YOUR TASK
Your task is to restate word for word the lines in the material below, from the one with "In p.Thr103Tyr/p.Gly105Lys, the" up to and including the one with "A model of the". Do not carry over the pictures.

INPUT RECORDS
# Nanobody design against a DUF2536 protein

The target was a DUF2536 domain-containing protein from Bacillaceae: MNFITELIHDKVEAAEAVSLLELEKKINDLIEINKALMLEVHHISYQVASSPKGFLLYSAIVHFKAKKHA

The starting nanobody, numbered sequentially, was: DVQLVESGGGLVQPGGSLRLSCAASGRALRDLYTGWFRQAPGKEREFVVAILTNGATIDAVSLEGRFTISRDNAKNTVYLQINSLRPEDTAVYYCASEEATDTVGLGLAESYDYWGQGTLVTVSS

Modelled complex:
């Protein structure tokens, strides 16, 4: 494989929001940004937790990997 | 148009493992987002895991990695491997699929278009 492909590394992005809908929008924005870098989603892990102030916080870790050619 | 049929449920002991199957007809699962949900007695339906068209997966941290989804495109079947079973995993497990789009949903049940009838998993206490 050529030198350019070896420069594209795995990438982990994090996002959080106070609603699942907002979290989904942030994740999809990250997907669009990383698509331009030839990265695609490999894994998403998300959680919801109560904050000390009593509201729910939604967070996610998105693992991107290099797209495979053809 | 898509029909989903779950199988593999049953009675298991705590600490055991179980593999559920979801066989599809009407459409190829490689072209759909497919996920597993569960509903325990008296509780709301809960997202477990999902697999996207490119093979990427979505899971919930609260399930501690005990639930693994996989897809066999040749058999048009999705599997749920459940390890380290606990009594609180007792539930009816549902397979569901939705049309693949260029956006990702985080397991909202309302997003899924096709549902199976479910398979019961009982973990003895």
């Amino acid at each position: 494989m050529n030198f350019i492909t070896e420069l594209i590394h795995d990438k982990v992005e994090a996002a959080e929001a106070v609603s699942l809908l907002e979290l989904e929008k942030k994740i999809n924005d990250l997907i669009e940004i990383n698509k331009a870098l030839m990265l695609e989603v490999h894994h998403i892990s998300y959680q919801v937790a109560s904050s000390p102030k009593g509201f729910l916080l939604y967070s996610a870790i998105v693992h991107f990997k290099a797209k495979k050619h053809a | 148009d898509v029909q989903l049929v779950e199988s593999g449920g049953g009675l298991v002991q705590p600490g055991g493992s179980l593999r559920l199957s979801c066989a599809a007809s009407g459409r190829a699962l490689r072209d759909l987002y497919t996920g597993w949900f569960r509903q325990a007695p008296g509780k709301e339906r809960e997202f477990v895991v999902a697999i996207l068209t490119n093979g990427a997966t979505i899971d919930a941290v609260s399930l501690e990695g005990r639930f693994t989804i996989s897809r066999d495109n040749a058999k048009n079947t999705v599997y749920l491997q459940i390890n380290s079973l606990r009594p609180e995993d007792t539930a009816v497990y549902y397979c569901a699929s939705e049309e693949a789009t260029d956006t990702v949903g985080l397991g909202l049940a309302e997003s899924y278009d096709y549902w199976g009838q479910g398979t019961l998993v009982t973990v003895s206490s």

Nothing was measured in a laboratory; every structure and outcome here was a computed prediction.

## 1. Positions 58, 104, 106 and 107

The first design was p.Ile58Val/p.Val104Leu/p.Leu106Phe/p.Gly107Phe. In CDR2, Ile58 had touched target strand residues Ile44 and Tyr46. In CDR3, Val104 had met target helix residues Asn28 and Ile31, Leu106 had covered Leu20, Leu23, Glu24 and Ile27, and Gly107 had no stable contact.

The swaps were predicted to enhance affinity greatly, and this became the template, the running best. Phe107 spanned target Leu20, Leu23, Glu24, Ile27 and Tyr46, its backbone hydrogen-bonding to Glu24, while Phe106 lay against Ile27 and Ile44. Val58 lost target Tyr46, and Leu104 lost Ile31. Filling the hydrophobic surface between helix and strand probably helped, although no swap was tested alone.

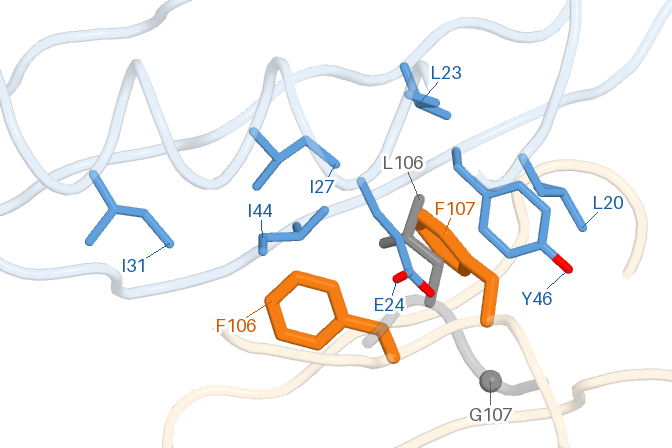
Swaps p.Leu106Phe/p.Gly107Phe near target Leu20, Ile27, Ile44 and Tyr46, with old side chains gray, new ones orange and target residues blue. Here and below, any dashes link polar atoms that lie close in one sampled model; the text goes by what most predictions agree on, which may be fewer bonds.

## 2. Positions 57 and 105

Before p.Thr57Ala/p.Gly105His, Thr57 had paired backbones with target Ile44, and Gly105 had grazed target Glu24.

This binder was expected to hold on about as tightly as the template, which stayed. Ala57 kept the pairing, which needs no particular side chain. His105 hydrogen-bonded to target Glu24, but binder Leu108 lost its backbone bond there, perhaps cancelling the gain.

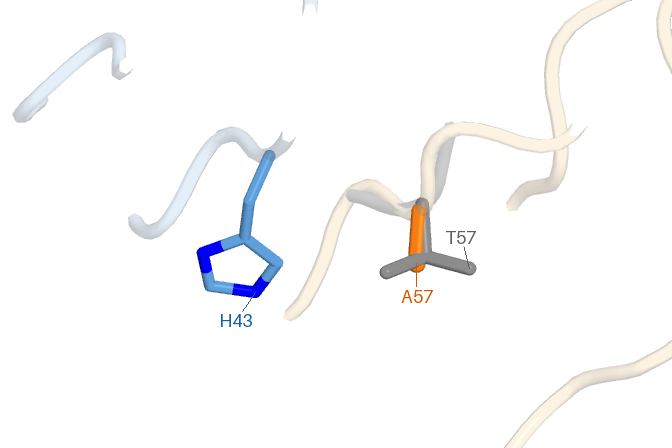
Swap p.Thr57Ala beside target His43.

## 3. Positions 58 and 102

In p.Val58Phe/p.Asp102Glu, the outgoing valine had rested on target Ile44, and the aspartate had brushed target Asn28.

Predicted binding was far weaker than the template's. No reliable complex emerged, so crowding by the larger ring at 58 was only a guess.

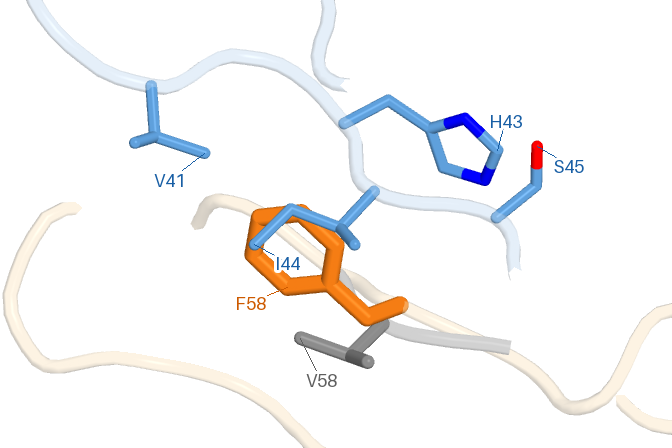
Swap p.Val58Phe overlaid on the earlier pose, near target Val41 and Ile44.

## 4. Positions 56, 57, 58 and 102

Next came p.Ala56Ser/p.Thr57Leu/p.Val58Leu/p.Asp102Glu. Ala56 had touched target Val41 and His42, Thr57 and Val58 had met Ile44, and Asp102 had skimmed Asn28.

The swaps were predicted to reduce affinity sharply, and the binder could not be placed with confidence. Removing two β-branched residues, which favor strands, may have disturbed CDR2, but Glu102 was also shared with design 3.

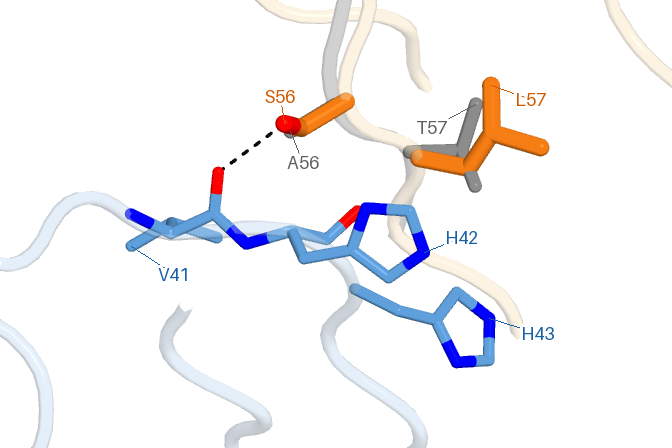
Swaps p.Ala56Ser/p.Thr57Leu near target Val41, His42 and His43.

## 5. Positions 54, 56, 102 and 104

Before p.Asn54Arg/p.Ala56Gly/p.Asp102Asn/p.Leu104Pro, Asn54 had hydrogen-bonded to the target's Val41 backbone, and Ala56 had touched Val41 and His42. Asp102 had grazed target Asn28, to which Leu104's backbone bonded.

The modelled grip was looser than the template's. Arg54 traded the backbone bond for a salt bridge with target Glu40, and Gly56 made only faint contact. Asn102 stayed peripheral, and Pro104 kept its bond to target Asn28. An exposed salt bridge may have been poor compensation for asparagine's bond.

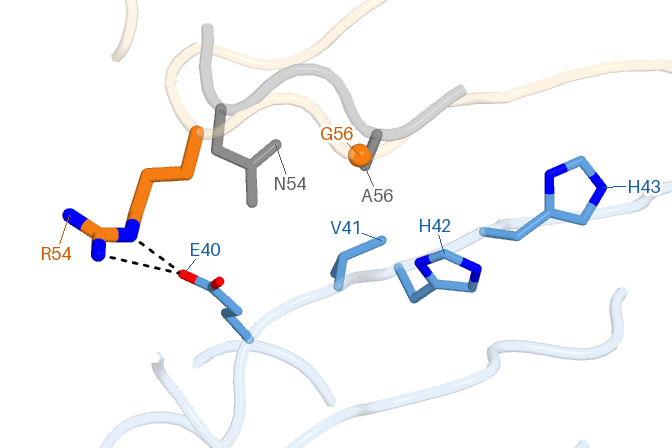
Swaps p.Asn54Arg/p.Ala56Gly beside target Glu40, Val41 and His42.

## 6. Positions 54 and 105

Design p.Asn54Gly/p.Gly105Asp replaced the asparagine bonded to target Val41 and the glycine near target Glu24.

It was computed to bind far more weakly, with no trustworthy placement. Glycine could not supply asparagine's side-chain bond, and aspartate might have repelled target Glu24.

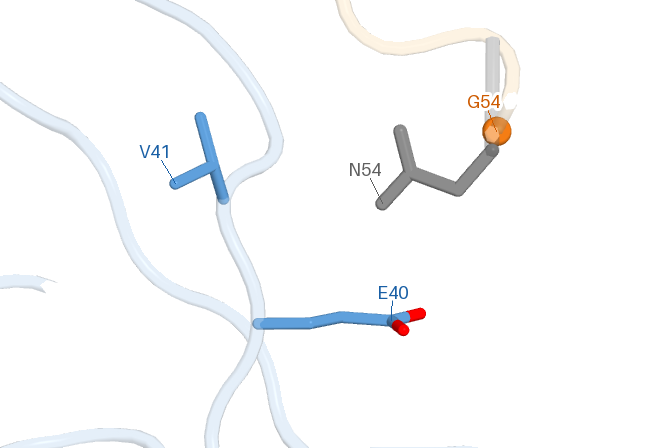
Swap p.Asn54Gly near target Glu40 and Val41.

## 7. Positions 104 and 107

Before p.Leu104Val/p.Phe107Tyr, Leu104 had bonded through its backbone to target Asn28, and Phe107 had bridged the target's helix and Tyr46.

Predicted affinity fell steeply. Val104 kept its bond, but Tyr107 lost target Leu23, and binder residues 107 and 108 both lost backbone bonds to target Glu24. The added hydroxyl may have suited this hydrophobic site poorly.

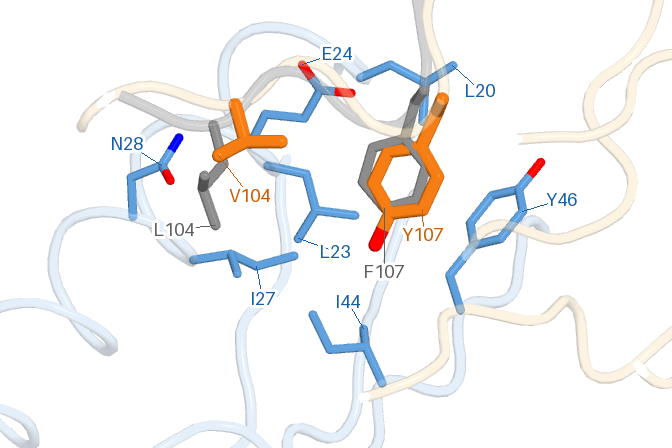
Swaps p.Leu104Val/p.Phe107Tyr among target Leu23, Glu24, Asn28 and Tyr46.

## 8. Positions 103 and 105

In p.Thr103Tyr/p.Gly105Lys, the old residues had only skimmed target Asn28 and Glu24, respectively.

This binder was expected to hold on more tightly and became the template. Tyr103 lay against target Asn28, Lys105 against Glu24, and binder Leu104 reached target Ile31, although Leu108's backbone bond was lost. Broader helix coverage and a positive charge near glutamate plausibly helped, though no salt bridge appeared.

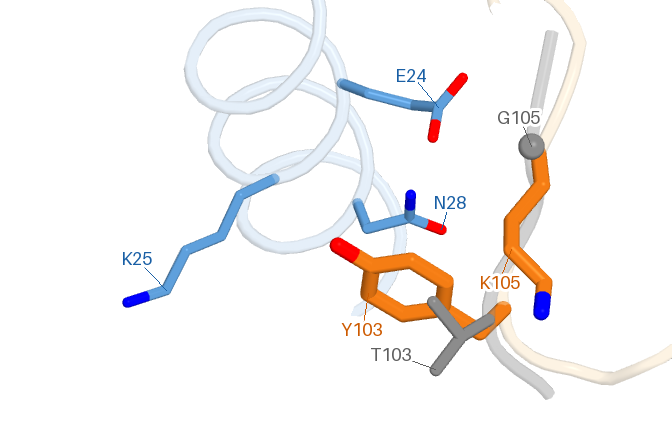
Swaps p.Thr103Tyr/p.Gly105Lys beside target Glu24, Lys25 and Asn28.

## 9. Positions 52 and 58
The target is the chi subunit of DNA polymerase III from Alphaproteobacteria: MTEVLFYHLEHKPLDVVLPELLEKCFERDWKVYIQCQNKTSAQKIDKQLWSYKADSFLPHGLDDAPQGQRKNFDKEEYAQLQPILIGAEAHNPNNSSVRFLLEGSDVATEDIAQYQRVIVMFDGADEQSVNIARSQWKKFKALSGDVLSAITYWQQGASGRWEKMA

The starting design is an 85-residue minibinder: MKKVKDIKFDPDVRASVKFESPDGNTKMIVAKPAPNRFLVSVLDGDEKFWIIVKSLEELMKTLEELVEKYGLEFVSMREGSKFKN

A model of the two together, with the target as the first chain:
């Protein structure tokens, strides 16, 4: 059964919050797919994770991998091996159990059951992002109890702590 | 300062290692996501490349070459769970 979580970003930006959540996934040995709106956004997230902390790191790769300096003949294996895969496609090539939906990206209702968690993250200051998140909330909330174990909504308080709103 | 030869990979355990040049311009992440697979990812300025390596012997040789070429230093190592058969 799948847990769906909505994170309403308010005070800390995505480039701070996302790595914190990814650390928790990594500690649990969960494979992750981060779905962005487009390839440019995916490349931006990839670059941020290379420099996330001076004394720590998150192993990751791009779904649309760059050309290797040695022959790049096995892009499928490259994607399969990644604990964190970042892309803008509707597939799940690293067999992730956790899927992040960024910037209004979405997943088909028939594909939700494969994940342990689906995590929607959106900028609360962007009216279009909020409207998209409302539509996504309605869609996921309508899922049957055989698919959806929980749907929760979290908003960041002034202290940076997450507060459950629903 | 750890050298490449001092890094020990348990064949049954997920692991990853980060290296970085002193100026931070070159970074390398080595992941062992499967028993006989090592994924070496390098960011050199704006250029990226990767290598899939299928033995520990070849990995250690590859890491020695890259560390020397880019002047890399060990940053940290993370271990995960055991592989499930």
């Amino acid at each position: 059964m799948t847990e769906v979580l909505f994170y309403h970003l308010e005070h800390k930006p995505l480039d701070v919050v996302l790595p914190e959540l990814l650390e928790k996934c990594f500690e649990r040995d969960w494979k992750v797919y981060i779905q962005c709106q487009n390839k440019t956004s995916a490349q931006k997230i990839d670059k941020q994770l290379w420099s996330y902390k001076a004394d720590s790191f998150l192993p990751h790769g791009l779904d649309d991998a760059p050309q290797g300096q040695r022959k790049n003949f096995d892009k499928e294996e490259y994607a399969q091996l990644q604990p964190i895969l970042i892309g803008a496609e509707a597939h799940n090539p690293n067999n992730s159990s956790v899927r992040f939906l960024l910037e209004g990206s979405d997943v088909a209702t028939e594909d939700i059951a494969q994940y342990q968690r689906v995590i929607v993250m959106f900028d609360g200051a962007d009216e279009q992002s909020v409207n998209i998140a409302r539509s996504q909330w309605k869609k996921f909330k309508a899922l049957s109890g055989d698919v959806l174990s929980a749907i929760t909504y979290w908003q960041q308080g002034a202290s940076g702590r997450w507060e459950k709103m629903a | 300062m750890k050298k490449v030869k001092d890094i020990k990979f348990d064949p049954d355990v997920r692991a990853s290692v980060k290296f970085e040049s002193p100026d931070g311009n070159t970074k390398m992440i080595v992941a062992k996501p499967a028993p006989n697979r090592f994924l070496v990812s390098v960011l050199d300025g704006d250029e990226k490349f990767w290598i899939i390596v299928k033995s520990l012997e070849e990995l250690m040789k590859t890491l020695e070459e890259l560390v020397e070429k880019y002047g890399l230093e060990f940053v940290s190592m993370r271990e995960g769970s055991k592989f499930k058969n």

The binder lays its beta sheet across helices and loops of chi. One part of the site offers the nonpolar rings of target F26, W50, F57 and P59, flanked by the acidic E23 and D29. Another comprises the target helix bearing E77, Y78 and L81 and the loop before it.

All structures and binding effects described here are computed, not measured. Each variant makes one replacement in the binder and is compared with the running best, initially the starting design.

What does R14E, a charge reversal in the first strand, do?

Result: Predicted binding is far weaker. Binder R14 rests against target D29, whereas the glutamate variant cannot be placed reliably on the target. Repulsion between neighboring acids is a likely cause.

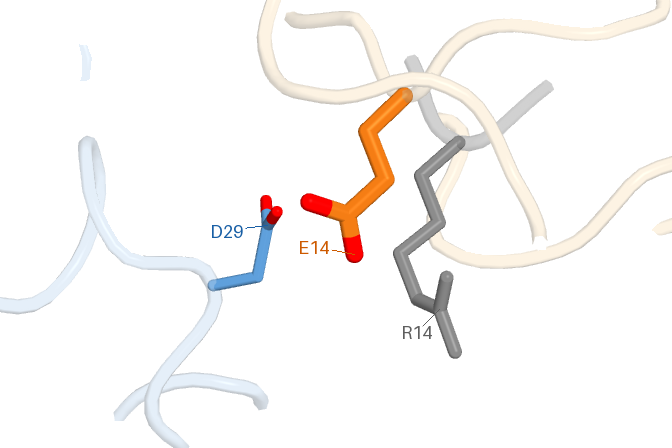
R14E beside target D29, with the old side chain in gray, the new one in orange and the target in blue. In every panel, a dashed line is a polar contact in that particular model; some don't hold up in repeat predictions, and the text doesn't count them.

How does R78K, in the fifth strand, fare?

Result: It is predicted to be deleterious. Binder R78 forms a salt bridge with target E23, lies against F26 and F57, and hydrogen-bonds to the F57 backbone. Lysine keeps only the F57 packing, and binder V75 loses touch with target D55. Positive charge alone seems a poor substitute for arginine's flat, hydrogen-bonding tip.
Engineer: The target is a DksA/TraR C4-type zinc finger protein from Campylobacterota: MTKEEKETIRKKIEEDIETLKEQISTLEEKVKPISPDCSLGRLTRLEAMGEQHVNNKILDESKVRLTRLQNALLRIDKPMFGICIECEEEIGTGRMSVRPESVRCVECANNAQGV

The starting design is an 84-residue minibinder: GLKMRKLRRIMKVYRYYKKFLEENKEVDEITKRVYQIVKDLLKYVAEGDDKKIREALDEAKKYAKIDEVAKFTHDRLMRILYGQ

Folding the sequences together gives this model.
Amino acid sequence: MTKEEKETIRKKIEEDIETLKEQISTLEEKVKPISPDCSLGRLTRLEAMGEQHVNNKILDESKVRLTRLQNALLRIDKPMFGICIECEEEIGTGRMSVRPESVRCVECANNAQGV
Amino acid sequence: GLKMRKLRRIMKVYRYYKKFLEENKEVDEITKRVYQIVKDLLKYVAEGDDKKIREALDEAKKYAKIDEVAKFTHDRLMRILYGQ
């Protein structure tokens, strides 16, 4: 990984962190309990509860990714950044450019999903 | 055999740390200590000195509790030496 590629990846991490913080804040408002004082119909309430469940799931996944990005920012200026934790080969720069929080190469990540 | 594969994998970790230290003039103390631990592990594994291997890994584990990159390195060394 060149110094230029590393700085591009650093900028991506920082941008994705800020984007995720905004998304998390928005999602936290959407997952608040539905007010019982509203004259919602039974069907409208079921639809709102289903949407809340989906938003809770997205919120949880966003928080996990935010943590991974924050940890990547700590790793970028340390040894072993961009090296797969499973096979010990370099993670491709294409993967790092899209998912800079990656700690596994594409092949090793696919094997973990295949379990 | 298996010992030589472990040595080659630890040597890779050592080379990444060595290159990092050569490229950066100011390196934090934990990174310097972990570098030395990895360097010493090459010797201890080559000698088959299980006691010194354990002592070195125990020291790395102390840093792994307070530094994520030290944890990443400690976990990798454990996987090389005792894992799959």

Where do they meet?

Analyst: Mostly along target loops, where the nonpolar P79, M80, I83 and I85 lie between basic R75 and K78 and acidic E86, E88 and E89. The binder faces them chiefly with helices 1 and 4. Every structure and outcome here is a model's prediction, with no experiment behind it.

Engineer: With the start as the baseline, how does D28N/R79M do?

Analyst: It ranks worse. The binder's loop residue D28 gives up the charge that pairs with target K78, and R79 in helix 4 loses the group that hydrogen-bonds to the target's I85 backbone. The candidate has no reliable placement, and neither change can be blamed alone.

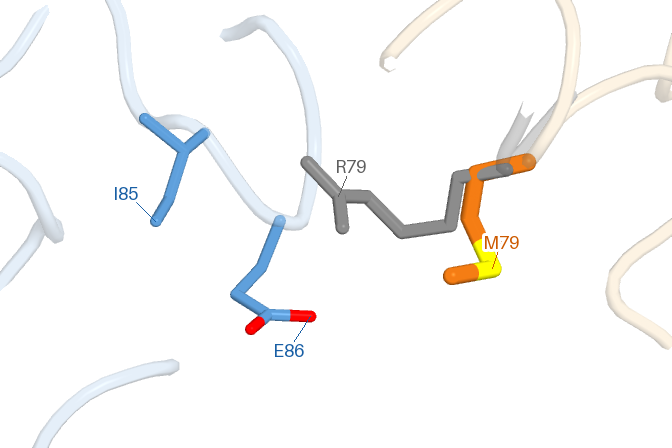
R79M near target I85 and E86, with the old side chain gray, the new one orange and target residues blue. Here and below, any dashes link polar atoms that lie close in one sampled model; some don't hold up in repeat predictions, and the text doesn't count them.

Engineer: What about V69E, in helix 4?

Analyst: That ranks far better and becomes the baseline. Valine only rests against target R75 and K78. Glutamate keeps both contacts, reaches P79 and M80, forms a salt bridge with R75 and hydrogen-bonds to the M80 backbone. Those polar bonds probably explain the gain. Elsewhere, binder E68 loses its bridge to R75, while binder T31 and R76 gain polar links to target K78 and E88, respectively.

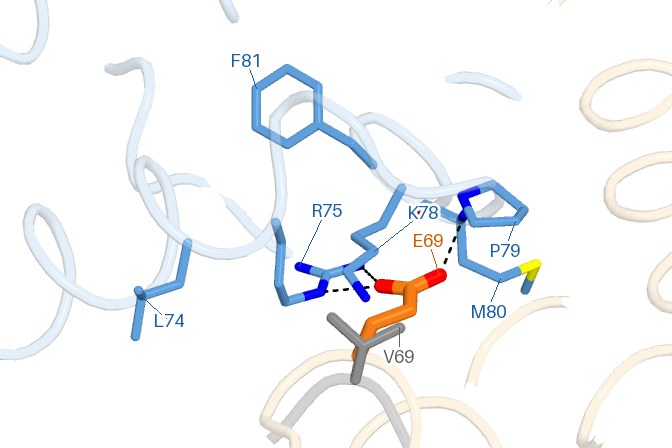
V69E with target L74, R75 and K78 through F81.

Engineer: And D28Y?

YOUR SOLUTION
In p.Thr103Tyr/p.Gly105Lys, the old residues had only skimmed target Asn28 and Glu24, respectively.

This binder was expected to hold on more tightly and became the template. Tyr103 lay against target Asn28, Lys105 against Glu24, and binder Leu104 reached target Ile31, although Leu108's backbone bond was lost. Broader helix coverage and a positive charge near glutamate plausibly helped, though no salt bridge appeared.

Swaps p.Thr103Tyr/p.Gly105Lys beside target Glu24, Lys25 and Asn28.

## 9. Positions 52 and 58
The target is the chi subunit of DNA polymerase III from Alphaproteobacteria: MTEVLFYHLEHKPLDVVLPELLEKCFERDWKVYIQCQNKTSAQKIDKQLWSYKADSFLPHGLDDAPQGQRKNFDKEEYAQLQPILIGAEAHNPNNSSVRFLLEGSDVATEDIAQYQRVIVMFDGADEQSVNIARSQWKKFKALSGDVLSAITYWQQGASGRWEKMA

The starting design is an 85-residue minibinder: MKKVKDIKFDPDVRASVKFESPDGNTKMIVAKPAPNRFLVSVLDGDEKFWIIVKSLEELMKTLEELVEKYGLEFVSMREGSKFKN

A model of the two together, with the target as the first chain:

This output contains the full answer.